In September 1948, he enrolled at the University Of Virginia
School Of Law in Charlottesville. Kennedy adapted to this new environment,
being elected president of the Student Legal Forum, where he successfully produced
outside speakers including James M. Landis, William O. Douglas, Arthur Krock,
Joseph McCarthy, and his brother John F. Kennedy. Kennedy's paper on Yalta,
written during his senior year, is deposited in the Law Library's Treasure
Trove. He graduated from law school in June 1951, finishing 56th in a class of
125.
The Boston Post
Upon graduating from Harvard, Kennedy sailed on the RMS
Queen Mary with a college friend for a tour of Europe and the Middle East,
accredited as a correspondent for The Boston Post, filing six stories. Four of
these stories, submitted from Palestine shortly before the end of the British
Mandate, provided a first-hand view of the tensions in the land. He was
critical of British policy on Palestine and praised the Jewish people he met
there, calling them "hardy and
tough". Kennedy predicted that "before
too long", the United States and Great Britain would be looking for a
Jewish state to preserve a "toehold"
of democracy in the region. He held out some hope after seeing Arabs and Jews
working side by side but, in the end, feared that the hatred between the groups
was too strong and would lead to a war. In June 1948, Kennedy reported on the
Berlin Blockade. He wrote home about the experience: "It is a very moving and disturbing sight to see plane after plane
takes off amidst a torrent of rain particularly when I was aboard one."
In September 1951, a few months after Kennedy graduated from law school, The
Boston Post sent him to San Francisco to cover the convention that concluded
the Treaty of Peace with Japan.
Senate committee
counsel and political campaigns (1951–1960)
JFK Senate campaign
and Joseph McCarthy (1952–1955)
In 1951, Kennedy was admitted to the Massachusetts Bar. That
November, he started work as a lawyer in the Internal Security Division of the
U.S. Department of Justice, which prosecuted espionage and subversive-activity
cases. In February 1952, he was transferred to the Criminal Division to help
prepare fraud cases against former officials of the Truman administration before
a Brooklyn grand jury. On June 6, 1952, he resigned to manage his brother
John's U.S. Senate campaign in Massachusetts. JFK's victory was of great
importance to the Kennedys, elevating him to national prominence and turning
him into a serious potential presidential candidate. John's victory was also
equally important to Robert, who felt he had succeeded in eliminating his
father's negative perceptions of him.
In December 1952, at his father's behest, Kennedy was
appointed by family friend Republican Senator Joseph McCarthy as one of 15
assistant counsels to the U.S. Senate Permanent Subcommittee on Investigations.

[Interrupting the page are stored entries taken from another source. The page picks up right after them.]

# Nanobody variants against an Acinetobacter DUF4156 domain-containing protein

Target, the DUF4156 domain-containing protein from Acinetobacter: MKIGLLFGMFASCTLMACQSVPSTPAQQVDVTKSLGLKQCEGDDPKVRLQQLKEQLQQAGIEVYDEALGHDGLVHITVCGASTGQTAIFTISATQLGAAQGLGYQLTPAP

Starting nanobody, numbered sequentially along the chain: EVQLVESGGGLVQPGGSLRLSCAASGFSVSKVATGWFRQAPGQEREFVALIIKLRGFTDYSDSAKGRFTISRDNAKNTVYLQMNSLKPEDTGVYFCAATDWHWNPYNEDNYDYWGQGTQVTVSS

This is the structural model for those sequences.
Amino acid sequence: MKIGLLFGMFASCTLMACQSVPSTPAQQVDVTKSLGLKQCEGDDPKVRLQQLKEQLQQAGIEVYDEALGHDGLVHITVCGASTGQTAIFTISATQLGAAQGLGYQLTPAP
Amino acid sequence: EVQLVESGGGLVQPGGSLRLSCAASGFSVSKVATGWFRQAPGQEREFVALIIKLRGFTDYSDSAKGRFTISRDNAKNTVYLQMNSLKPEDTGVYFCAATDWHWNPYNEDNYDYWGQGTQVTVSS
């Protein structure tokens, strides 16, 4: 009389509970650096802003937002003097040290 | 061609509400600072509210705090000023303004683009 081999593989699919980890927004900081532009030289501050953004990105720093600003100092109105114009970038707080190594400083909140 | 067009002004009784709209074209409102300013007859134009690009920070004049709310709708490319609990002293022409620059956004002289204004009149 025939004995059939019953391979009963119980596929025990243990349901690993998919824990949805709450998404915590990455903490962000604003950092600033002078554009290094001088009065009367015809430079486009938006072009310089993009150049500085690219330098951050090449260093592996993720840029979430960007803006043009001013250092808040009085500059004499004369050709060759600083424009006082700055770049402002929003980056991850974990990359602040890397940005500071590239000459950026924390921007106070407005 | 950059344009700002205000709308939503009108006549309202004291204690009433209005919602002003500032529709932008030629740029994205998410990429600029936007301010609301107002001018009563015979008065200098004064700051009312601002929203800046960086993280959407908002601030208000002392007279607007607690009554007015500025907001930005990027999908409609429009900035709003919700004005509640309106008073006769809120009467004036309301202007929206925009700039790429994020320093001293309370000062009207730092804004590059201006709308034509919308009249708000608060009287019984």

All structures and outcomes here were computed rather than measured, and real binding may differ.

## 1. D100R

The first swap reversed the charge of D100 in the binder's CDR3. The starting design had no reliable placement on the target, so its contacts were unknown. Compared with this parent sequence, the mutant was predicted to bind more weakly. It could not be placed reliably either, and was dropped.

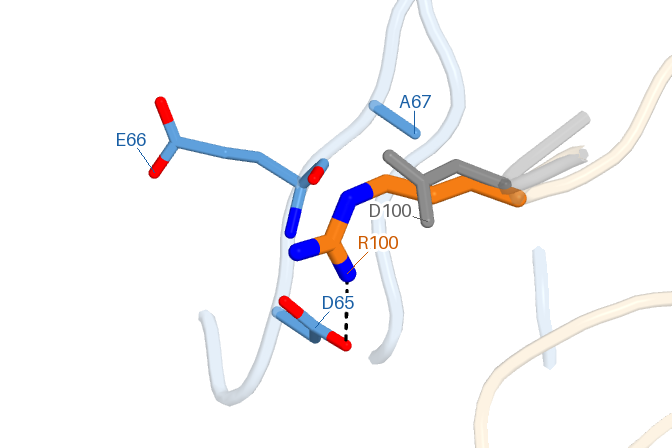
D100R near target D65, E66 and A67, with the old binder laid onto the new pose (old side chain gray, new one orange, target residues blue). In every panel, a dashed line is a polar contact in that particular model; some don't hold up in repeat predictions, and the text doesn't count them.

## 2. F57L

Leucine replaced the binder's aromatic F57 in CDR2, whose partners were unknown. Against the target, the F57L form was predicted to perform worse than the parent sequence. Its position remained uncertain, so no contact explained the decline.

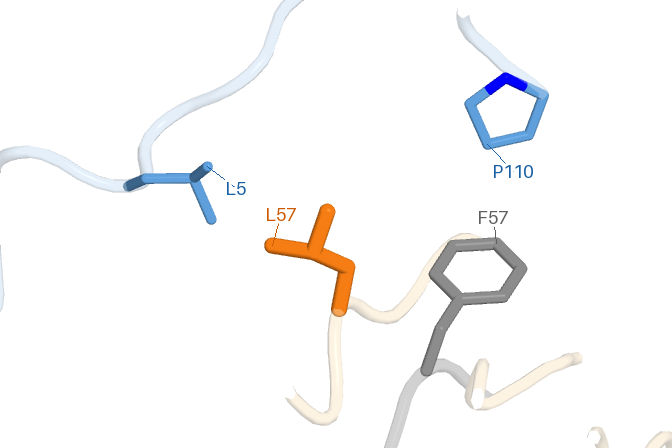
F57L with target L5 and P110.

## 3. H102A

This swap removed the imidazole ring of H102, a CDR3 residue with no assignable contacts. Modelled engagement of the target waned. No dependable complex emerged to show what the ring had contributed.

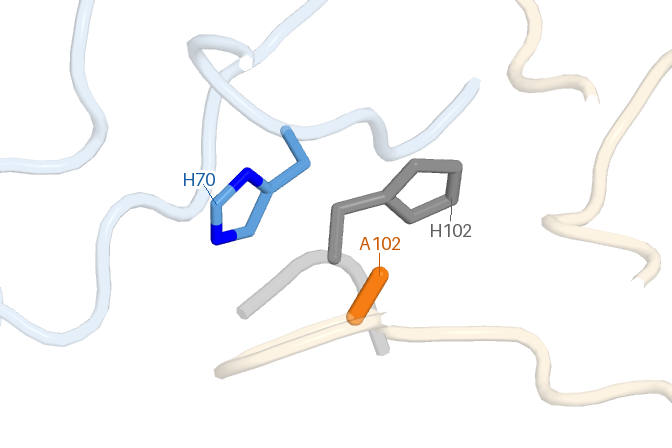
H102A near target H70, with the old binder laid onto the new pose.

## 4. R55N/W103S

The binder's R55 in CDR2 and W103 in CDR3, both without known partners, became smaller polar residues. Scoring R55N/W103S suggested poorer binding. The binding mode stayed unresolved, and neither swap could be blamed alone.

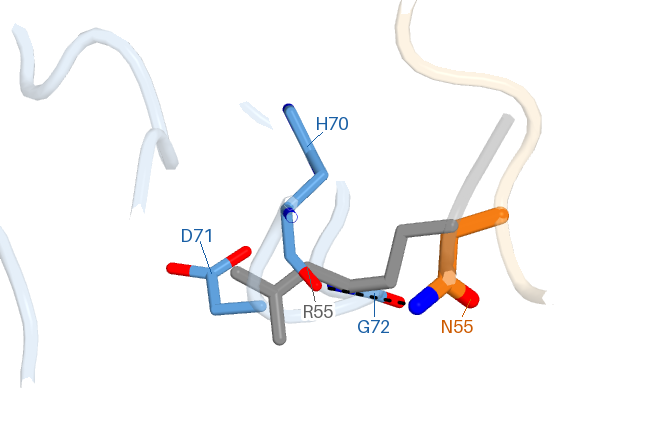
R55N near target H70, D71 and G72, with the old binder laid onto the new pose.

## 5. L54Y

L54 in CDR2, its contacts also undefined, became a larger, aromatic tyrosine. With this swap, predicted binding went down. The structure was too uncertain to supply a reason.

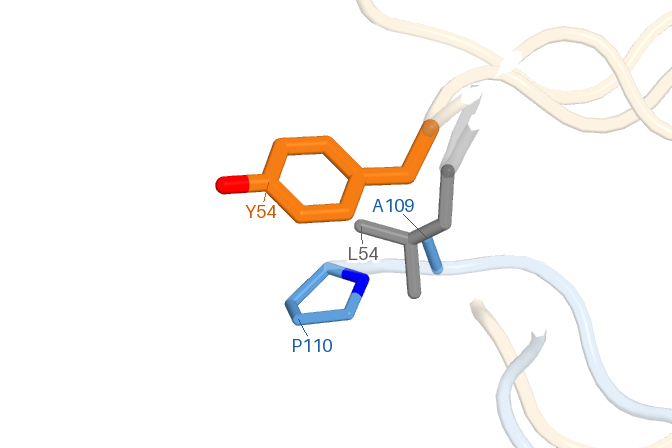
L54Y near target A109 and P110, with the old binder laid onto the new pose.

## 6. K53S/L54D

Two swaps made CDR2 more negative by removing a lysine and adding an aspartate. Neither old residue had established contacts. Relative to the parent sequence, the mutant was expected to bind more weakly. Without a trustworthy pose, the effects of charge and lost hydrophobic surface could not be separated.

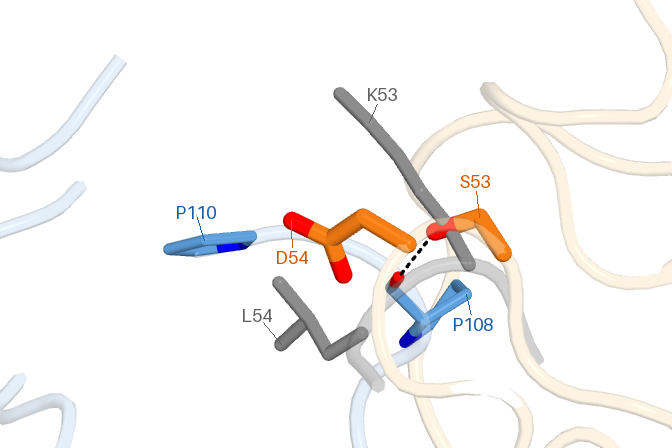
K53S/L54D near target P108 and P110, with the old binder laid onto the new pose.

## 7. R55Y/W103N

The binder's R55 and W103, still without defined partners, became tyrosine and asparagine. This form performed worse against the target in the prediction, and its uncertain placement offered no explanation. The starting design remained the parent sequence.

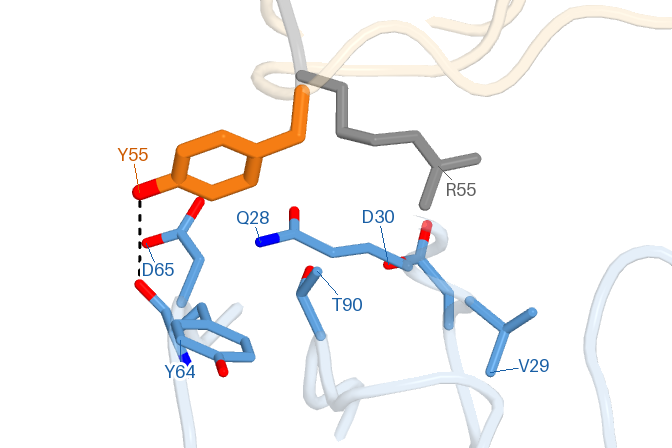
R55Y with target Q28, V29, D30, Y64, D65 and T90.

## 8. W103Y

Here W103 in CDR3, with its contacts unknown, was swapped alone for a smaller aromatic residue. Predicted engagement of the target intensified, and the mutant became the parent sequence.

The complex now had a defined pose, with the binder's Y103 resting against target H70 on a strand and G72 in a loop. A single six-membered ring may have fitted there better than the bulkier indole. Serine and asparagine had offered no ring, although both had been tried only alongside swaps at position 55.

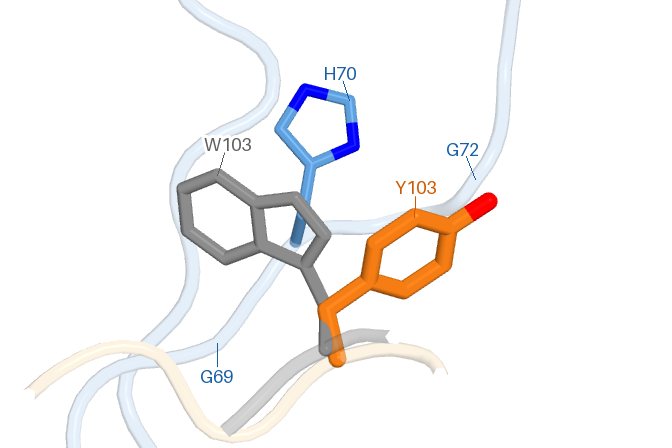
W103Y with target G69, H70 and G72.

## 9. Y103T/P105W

Kennedy disapproved of McCarthy's aggressive methods of garnering intelligence
on suspected communists. He resigned in July 1953, but "retained a fondness for McCarthy". The period of July
1953 to January 1954 saw him at "a
professional and personal nadir", feeling that he was adrift while
trying to prove himself to his family. Kenneth O'Donnell and Larry O'Brien (who
worked on John's congressional campaigns) urged Kennedy to consider running for
Massachusetts Attorney General in 1954, but he declined.
After a period as an assistant to his father on the Hoover
Commission, Kennedy rejoined the Senate committee staff as chief counsel for
the Democratic minority in February 1954. That month, McCarthy's chief counsel
Roy Cohn subpoenaed Annie Lee Moss, accusing her of membership in the Communist
Party. Kennedy revealed that Cohn had called the wrong Annie Lee Moss and he
requested the file on Moss from the FBI. FBI director J. Edgar Hoover had been
forewarned by Cohn and denied him access, calling Kennedy "an arrogant whippersnapper". When Democrats gained a
Senate majority in January 1955, Kennedy became chief counsel and was a
background figure in the televised Army–McCarthy hearings of 1954 into
McCarthy's conduct. The Moss incident turned Cohn into an enemy, which led to
Kennedy assisting Democratic senators in ridiculing Cohn during the hearings.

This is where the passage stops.